▶ **Problem to solve**
Read the data below line by line and copy each one with "acid" in it.

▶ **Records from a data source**
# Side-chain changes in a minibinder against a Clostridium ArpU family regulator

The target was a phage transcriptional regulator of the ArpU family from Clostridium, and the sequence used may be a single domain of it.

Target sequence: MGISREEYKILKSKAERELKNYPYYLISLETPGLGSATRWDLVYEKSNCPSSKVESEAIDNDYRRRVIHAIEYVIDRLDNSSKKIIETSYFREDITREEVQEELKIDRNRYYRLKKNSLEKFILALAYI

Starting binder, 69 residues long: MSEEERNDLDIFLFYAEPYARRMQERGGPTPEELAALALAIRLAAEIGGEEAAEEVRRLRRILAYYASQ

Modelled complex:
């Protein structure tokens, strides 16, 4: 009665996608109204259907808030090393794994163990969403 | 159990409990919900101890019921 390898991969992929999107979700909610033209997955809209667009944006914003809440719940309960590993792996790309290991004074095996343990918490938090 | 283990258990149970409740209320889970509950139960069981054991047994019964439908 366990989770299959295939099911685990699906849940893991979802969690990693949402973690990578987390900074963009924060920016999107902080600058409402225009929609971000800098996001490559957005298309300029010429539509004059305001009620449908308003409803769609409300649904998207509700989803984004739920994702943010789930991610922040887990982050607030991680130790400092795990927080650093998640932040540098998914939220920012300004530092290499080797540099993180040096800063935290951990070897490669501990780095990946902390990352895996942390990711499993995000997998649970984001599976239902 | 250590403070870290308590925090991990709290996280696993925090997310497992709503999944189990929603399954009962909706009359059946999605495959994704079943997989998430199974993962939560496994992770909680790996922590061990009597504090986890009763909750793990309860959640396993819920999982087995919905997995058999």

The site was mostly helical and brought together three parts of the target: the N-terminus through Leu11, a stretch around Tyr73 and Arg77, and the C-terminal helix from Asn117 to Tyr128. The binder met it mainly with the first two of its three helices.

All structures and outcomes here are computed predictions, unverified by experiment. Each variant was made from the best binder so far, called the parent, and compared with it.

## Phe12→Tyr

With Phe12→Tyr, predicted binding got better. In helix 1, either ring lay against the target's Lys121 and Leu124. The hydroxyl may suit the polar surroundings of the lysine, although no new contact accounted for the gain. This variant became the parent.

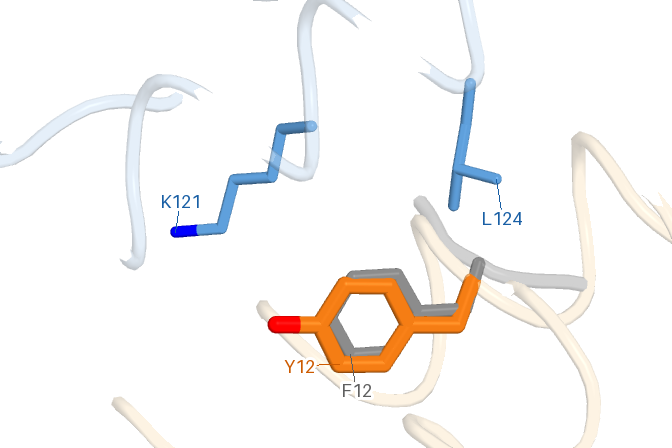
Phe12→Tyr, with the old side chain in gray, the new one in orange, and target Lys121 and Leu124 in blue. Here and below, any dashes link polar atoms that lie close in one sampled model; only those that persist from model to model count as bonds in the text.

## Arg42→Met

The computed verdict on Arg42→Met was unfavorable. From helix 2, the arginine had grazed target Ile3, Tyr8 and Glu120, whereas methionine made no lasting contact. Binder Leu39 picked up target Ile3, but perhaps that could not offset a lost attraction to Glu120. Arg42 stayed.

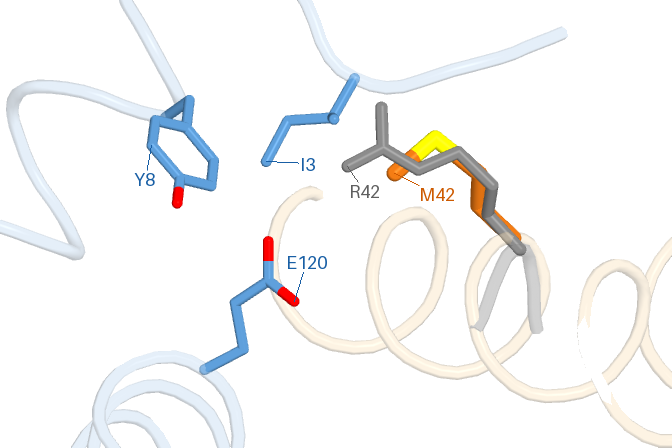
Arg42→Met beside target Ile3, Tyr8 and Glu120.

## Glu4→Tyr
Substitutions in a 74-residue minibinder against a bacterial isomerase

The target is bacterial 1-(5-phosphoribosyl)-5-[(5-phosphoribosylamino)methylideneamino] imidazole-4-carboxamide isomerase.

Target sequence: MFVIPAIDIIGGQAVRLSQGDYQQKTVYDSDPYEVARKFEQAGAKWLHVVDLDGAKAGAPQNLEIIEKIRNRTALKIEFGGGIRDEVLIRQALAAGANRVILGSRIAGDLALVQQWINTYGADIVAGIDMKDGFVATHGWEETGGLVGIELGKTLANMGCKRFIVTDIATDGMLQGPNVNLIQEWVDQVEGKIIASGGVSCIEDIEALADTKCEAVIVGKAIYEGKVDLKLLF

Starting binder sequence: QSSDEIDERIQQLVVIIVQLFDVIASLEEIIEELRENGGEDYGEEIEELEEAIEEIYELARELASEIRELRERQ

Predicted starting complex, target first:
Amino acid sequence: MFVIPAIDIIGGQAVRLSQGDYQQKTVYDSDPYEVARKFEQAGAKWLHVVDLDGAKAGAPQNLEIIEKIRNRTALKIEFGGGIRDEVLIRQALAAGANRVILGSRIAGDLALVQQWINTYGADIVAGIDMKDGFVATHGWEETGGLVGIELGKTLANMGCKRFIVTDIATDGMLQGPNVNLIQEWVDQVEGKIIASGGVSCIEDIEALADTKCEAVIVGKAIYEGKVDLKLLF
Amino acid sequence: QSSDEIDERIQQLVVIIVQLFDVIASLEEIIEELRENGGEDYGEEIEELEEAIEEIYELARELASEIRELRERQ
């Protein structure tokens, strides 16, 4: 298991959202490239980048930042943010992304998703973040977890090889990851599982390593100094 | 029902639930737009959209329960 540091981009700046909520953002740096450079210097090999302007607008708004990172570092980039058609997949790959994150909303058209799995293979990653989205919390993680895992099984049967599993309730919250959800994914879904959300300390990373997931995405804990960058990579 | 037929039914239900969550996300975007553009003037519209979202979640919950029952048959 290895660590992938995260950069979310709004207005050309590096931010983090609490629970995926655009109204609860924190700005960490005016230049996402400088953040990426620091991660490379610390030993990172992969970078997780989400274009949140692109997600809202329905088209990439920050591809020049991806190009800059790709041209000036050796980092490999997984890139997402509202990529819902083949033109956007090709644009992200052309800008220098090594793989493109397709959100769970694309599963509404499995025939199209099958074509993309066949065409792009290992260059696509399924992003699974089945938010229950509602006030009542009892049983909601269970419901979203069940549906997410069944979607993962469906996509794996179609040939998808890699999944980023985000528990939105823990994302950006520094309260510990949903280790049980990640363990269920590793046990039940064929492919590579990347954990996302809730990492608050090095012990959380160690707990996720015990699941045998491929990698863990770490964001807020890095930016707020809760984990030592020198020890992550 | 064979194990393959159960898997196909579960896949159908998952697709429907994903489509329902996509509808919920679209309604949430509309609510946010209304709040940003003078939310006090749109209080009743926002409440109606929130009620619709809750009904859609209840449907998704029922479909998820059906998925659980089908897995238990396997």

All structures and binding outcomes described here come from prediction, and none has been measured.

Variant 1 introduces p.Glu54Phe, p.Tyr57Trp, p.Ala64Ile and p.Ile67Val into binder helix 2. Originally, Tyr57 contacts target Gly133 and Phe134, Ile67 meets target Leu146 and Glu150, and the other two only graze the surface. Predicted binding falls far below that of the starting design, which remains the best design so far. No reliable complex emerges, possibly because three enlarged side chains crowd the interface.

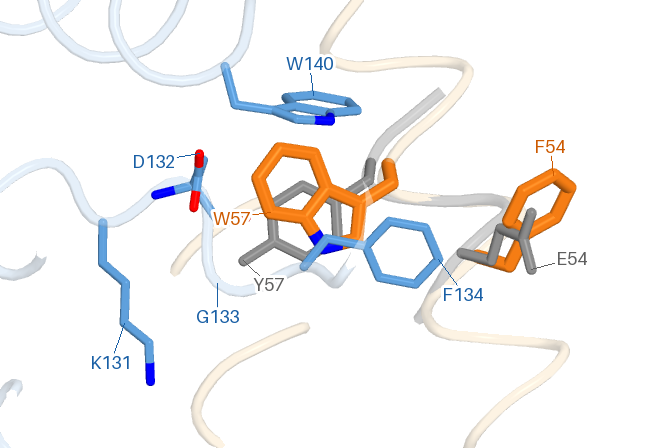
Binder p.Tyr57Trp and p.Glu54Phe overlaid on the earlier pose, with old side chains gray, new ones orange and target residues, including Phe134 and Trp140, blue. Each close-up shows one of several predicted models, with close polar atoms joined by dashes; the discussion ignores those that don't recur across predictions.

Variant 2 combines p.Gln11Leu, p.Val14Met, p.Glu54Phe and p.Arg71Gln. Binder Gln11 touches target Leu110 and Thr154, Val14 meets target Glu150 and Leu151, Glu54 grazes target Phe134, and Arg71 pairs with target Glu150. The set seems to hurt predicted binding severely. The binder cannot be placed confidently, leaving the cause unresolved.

---

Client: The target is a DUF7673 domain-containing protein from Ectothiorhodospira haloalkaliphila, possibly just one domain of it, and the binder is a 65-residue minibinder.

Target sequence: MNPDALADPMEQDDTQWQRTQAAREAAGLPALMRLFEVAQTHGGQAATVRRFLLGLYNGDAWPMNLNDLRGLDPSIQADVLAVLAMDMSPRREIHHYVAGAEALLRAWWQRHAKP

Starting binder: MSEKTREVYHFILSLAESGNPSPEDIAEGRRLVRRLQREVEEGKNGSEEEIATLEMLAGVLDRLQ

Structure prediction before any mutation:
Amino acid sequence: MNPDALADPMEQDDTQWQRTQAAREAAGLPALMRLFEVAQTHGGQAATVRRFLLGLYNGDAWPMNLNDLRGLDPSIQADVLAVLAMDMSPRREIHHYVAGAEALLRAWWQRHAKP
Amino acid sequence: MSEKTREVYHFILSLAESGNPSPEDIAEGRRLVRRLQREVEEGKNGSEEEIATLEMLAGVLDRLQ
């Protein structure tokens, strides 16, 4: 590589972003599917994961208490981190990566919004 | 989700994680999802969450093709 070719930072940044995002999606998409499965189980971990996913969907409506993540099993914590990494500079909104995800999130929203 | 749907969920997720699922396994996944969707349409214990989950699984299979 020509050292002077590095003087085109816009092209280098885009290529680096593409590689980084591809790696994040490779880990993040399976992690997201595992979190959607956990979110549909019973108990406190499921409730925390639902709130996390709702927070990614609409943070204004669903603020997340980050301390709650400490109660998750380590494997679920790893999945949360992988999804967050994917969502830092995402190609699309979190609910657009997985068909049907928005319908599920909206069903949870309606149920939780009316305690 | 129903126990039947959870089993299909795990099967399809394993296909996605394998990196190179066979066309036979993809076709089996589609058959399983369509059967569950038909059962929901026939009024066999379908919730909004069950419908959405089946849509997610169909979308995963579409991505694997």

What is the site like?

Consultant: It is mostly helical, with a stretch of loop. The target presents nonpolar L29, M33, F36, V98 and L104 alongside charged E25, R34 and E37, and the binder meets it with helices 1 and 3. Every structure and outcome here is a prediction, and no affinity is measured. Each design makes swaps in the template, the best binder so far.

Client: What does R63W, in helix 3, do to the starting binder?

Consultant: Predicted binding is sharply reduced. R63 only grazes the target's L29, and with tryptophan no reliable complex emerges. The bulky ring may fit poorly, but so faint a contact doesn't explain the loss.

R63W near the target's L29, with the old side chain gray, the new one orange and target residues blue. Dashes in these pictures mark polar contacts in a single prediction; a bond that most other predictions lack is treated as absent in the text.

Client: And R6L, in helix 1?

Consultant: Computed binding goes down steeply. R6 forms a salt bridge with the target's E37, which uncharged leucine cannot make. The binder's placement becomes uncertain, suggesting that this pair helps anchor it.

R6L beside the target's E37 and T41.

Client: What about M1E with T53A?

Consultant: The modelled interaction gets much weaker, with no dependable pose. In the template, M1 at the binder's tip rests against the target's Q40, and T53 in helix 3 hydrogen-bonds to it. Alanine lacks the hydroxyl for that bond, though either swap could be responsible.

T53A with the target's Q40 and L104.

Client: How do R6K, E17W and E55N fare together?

▶ **Result of this exercise**
Amino acid sequence: MFVIPAIDIIGGQAVRLSQGDYQQKTVYDSDPYEVARKFEQAGAKWLHVVDLDGAKAGAPQNLEIIEKIRNRTALKIEFGGGIRDEVLIRQALAAGANRVILGSRIAGDLALVQQWINTYGADIVAGIDMKDGFVATHGWEETGGLVGIELGKTLANMGCKRFIVTDIATDGMLQGPNVNLIQEWVDQVEGKIIASGGVSCIEDIEALADTKCEAVIVGKAIYEGKVDLKLLF
Amino acid sequence: QSSDEIDERIQQLVVIIVQLFDVIASLEEIIEELRENGGEDYGEEIEELEEAIEEIYELARELASEIRELRERQ
Amino acid sequence: MNPDALADPMEQDDTQWQRTQAAREAAGLPALMRLFEVAQTHGGQAATVRRFLLGLYNGDAWPMNLNDLRGLDPSIQADVLAVLAMDMSPRREIHHYVAGAEALLRAWWQRHAKP
Amino acid sequence: MSEKTREVYHFILSLAESGNPSPEDIAEGRRLVRRLQREVEEGKNGSEEEIATLEMLAGVLDRLQ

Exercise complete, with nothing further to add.